> TASK OBJECTIVE
Would you return every line of the listing below that has "antibody" in it?

»»

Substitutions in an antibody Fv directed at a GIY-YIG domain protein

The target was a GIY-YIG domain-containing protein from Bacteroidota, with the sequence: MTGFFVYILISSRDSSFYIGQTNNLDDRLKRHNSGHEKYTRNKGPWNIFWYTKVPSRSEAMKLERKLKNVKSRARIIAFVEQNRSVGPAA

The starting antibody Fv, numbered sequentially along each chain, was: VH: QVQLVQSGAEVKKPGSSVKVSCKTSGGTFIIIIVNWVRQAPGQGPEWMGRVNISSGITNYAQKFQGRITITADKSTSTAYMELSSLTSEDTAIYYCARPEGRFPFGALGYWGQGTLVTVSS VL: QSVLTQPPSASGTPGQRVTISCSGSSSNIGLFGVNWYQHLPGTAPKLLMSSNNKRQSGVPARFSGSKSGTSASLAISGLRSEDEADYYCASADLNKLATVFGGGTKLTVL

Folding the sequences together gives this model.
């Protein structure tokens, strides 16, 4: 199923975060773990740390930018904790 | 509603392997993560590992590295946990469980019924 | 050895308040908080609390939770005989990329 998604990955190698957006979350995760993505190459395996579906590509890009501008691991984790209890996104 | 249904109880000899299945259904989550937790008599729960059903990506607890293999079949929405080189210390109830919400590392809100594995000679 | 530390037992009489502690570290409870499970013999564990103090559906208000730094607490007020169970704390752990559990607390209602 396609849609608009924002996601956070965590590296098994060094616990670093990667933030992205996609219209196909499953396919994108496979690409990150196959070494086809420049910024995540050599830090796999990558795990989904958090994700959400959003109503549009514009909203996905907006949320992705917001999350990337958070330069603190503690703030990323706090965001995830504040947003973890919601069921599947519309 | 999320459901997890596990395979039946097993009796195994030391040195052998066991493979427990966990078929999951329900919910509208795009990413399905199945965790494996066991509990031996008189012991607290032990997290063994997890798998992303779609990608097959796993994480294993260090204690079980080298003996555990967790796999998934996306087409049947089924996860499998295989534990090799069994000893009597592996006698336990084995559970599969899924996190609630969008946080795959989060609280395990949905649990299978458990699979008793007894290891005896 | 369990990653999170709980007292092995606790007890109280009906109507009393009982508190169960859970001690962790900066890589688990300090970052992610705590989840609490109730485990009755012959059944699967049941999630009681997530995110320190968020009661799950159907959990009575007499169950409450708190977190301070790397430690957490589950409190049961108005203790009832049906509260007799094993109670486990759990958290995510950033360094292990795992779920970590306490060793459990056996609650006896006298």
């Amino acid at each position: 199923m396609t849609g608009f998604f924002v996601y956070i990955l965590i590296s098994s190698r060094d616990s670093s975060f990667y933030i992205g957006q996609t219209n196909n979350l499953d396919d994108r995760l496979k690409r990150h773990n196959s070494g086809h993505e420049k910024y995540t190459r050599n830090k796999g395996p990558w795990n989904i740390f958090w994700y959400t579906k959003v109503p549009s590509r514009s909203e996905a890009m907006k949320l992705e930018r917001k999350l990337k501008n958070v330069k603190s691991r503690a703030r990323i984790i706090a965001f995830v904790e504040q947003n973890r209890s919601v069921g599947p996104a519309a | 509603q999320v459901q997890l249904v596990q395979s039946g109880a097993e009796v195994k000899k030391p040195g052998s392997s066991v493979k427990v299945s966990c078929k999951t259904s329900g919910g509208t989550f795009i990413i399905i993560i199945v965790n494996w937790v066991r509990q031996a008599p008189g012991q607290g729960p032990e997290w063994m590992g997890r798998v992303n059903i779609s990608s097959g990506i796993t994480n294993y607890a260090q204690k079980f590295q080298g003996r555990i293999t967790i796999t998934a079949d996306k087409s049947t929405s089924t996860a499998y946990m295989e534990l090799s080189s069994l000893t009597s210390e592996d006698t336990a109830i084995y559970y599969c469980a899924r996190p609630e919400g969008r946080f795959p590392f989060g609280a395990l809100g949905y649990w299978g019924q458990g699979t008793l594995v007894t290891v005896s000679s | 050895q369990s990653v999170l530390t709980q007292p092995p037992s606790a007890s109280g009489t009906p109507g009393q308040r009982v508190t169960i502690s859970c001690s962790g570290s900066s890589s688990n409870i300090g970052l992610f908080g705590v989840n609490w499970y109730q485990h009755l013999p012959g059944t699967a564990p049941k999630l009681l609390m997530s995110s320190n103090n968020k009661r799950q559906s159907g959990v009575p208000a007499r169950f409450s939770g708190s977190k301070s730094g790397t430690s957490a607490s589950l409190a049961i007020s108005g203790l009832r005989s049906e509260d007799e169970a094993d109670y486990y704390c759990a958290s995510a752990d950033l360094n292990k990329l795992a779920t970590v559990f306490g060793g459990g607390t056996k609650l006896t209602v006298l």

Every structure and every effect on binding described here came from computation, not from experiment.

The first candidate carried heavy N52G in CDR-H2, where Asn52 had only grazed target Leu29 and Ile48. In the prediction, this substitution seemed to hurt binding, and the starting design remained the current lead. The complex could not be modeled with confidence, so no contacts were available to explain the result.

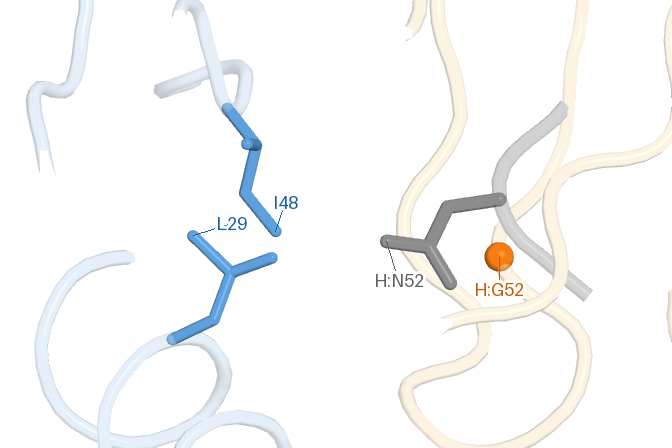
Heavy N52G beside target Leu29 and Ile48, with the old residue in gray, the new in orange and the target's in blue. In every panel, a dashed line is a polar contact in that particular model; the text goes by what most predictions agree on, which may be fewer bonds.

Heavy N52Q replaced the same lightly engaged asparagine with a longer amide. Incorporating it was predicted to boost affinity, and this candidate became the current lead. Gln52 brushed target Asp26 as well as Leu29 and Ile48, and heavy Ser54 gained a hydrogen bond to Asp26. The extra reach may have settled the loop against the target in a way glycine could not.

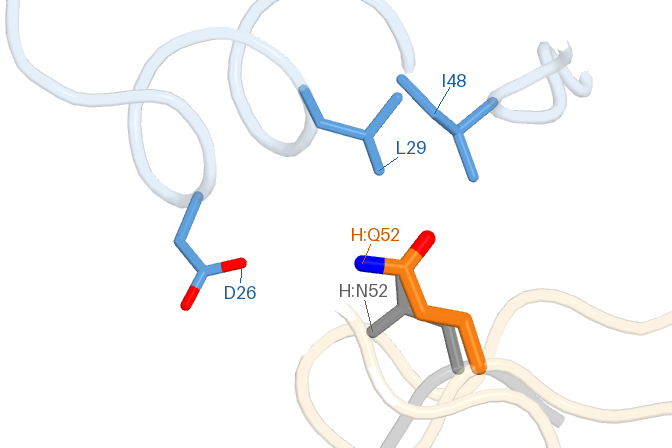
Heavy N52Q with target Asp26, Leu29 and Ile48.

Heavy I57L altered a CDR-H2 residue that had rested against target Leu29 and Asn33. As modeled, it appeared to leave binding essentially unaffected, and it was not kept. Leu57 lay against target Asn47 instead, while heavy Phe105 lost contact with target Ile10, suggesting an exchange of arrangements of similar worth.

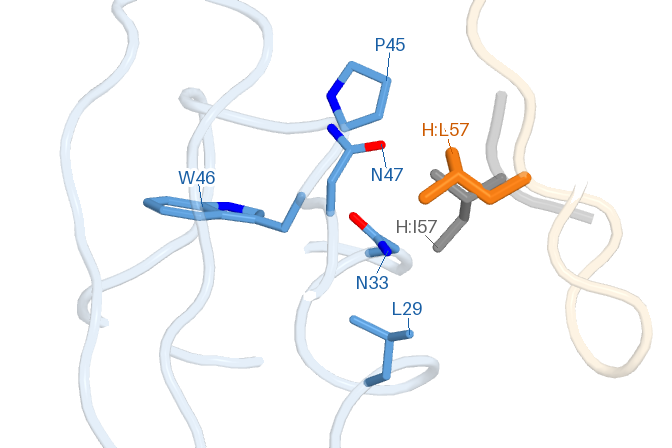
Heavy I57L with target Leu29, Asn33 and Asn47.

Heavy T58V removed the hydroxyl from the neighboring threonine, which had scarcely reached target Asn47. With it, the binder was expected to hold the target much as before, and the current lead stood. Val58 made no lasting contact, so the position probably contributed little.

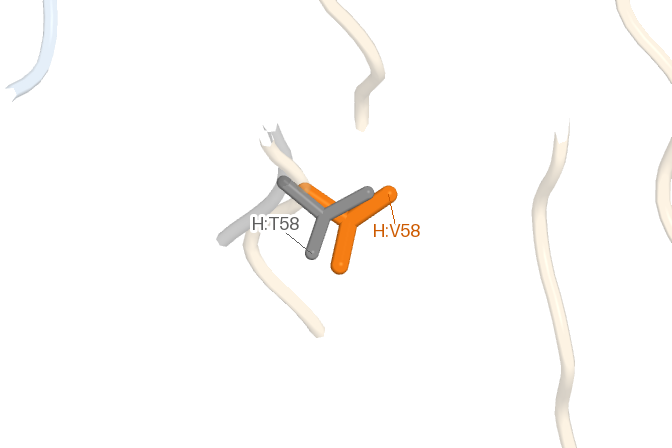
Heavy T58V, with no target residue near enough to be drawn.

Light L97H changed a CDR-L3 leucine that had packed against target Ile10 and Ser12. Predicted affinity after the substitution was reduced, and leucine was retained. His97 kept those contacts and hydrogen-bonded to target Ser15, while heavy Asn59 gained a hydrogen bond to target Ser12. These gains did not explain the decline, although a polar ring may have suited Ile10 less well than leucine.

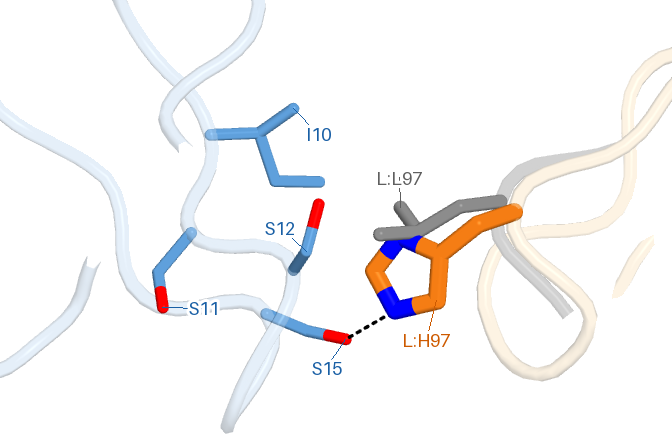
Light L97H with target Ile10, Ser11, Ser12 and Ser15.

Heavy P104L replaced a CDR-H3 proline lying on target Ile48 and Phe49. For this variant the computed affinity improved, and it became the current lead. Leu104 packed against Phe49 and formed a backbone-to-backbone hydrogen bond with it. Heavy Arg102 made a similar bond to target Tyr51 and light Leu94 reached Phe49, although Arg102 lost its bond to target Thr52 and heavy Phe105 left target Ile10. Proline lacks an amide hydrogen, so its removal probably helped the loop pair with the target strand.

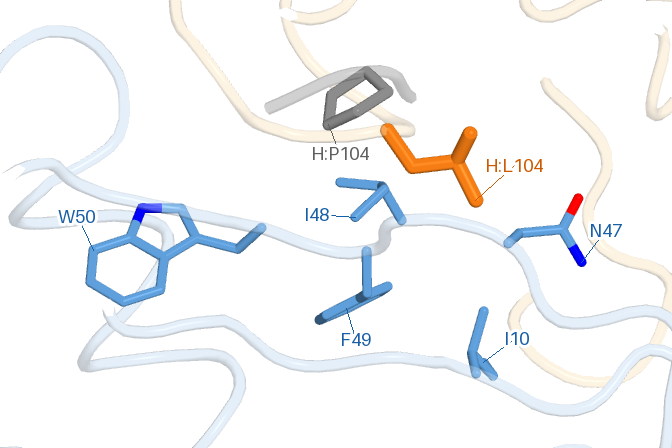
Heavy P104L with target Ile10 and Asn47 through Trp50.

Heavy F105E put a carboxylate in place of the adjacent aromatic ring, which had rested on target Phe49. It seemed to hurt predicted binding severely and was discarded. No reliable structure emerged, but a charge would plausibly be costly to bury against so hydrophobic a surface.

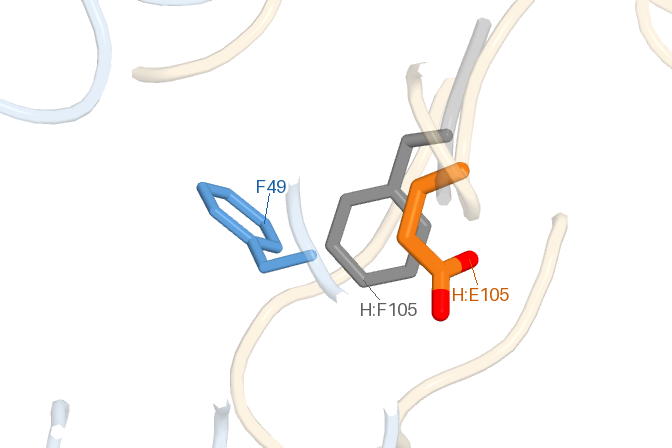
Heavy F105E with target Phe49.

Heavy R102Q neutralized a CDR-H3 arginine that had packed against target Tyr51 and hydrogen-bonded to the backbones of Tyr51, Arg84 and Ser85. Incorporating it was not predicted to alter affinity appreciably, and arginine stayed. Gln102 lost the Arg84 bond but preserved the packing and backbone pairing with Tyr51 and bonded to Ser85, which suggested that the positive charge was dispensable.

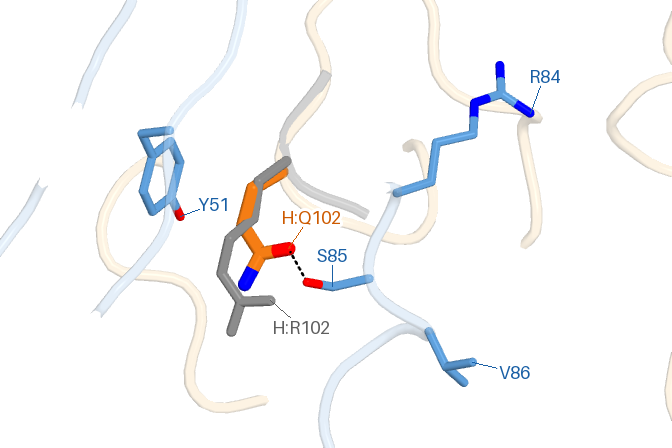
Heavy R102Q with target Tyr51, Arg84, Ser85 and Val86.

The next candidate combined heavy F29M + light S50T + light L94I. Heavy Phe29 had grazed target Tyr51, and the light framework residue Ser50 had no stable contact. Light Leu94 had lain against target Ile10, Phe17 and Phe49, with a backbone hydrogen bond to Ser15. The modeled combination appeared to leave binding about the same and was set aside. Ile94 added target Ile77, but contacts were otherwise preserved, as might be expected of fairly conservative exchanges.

««

> TASK SOLUTION
Substitutions in an antibody Fv directed at a GIY-YIG domain protein
The starting antibody Fv, numbered sequentially along each chain, was: VH: QVQLVQSGAEVKKPGSSVKVSCKTSGGTFIIIIVNWVRQAPGQGPEWMGRVNISSGITNYAQKFQGRITITADKSTSTAYMELSSLTSEDTAIYYCARPEGRFPFGALGYWGQGTLVTVSS VL: QSVLTQPPSASGTPGQRVTISCSGSSSNIGLFGVNWYQHLPGTAPKLLMSSNNKRQSGVPARFSGSKSGTSASLAISGLRSEDEADYYCASADLNKLATVFGGGTKLTVL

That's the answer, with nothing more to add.